In the fictional world of J. K. Rowling's book series Harry Potter, a muggle is a person who lacks any sort of
magical ability and was not born into the magical world. Muggles also do not
have any magical blood. It differs from the term Squib, which
refers to a person with one or more magical parents yet without any magical
ability, and from the term Muggle-born (or the more offensive mudblood), which refers to a person with magical abilities
but without magical parents.
In the Harry
Potter books, non-magical
people are often portrayed as foolish, sometimes befuddled characters who are
completely ignorant of the Wizarding world that exists in their midst. If, by
unfortunate means, non-magical people do happen to observe the working of
magic, the Ministry of Magic sends
Obliviators to cast Memory Charms upon them—causing them to forget the event.
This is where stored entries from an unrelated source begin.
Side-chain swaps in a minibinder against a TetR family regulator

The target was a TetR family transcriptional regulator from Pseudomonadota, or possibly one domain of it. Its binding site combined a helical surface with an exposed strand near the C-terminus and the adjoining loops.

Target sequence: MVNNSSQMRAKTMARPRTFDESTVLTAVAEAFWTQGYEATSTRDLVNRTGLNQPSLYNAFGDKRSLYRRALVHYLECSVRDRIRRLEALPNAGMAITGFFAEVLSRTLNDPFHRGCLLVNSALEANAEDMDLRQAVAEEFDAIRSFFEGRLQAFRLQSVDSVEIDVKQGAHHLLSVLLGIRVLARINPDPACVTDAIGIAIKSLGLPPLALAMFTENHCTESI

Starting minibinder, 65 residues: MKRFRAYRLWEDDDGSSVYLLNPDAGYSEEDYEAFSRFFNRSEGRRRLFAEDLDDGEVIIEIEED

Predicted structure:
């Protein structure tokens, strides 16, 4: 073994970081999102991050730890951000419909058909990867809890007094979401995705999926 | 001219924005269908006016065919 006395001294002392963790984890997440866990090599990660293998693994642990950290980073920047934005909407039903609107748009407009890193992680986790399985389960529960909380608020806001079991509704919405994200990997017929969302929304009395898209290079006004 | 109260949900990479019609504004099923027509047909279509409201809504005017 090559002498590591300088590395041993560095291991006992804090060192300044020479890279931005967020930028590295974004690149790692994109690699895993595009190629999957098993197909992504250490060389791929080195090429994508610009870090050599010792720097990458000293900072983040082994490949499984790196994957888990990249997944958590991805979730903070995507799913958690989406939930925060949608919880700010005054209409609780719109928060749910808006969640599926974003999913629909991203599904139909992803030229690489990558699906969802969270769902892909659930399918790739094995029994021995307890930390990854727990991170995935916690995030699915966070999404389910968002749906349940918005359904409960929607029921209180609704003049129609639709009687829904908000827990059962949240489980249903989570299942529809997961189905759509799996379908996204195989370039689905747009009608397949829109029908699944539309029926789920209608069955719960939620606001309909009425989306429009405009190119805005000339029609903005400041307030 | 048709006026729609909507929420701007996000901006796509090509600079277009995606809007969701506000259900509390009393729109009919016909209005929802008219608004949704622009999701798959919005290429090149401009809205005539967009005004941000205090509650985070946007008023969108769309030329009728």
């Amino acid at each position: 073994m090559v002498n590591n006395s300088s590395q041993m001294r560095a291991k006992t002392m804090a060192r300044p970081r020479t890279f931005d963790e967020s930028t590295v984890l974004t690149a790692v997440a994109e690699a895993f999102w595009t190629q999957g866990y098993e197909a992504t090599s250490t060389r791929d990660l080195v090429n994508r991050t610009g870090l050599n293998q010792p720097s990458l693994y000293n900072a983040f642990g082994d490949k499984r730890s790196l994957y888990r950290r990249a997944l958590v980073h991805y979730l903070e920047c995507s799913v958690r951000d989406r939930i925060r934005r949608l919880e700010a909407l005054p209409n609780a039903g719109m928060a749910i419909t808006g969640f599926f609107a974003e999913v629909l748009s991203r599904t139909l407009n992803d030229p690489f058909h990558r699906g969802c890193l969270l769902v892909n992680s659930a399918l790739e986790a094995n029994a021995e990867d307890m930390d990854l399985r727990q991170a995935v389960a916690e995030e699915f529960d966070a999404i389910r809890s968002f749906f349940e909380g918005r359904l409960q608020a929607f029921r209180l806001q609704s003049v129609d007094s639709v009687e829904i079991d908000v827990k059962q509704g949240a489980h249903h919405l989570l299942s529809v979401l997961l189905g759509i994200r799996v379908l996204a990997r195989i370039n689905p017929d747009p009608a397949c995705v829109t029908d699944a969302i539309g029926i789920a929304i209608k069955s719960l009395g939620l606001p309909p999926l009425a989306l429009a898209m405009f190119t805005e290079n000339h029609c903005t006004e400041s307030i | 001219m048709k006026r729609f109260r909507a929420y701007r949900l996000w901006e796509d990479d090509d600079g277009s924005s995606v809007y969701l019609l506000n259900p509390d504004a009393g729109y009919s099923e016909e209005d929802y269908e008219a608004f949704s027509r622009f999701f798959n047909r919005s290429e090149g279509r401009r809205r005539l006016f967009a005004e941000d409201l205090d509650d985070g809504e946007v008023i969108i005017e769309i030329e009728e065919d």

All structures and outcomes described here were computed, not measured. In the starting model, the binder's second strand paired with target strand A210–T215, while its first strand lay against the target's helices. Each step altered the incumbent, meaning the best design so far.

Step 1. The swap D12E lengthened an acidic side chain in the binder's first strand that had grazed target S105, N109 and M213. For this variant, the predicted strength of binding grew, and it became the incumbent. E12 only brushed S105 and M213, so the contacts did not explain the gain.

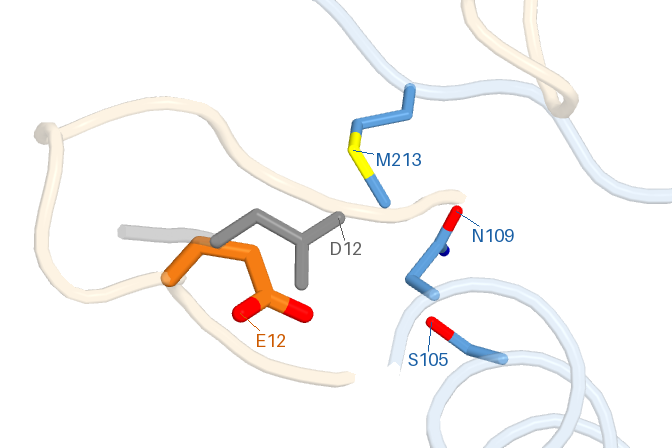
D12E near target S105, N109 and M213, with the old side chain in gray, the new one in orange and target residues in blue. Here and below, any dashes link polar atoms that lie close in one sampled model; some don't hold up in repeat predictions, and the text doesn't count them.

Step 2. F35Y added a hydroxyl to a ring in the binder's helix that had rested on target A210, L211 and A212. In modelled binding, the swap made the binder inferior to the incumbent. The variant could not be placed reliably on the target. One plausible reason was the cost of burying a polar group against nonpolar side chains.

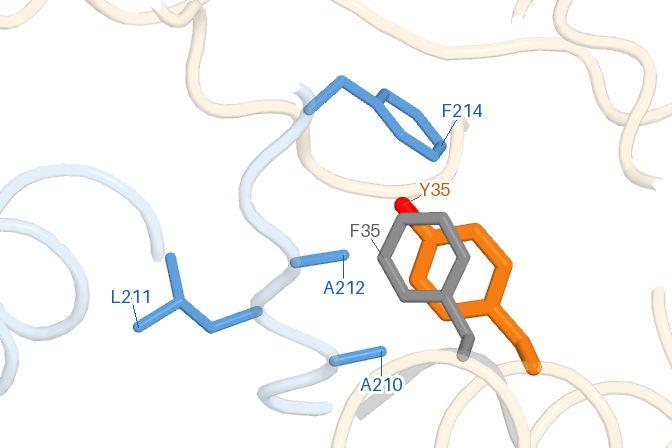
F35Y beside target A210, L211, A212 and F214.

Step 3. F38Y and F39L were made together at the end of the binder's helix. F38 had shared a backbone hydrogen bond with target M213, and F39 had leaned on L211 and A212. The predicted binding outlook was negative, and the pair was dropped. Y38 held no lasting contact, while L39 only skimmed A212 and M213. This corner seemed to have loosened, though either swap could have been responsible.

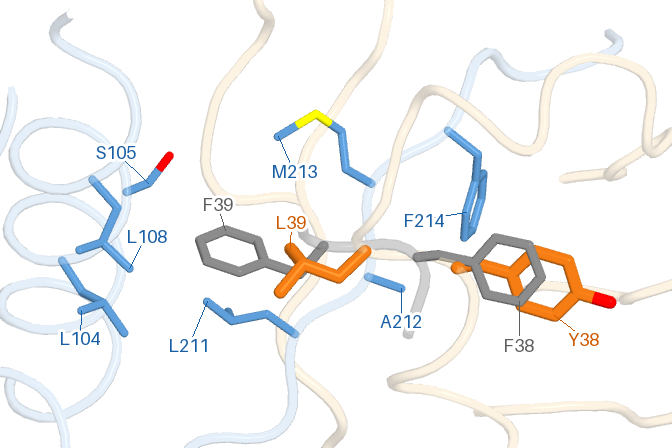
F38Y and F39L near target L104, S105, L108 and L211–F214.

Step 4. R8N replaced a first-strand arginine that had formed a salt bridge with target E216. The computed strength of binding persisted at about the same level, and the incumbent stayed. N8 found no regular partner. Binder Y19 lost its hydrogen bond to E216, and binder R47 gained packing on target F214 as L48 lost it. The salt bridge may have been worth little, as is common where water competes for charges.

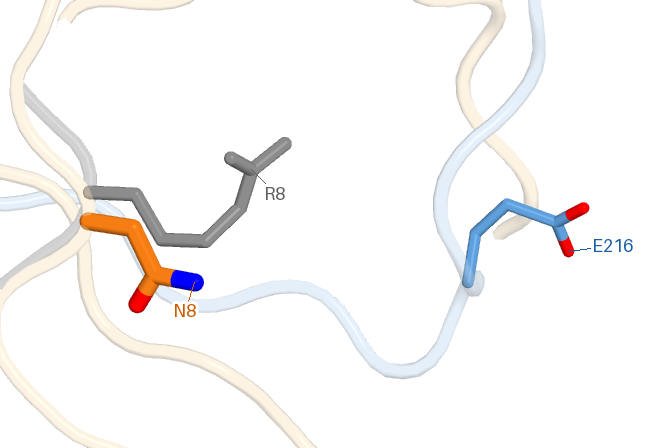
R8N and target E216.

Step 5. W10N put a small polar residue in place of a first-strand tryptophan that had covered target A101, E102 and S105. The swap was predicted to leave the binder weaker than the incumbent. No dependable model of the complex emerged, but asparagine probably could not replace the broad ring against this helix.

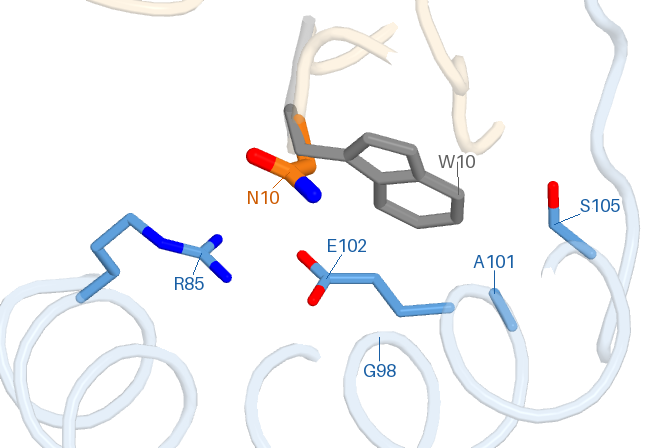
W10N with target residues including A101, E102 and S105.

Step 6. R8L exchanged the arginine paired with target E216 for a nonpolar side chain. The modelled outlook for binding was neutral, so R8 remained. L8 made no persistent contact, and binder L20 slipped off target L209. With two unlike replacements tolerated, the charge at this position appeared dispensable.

Some Muggles, however, know of the
wizarding world. These include Muggle parents of magical children, such as Hermione Granger's parents, the Muggle Prime Minister (and his predecessors), the Dursley family (Harry
Potter's non-magical and only living relatives), and the non-magical spouses of
some witches and wizards.
Rowling has said she created the word
"Muggle" from "mug", an English term for someone who is
easily fooled. She added the "-gle" to make it sound less demeaning
and more "cuddly".
A 'muggle' is, according to Abbott
Walter Bower, the author of the Scotichronicon,
"an Englishman's tail". In Alistair Moffat's book, A History of the Borders from Early
Times it is stated that there
was a widely held 13th century belief amongst Scots that Englishmen had tails.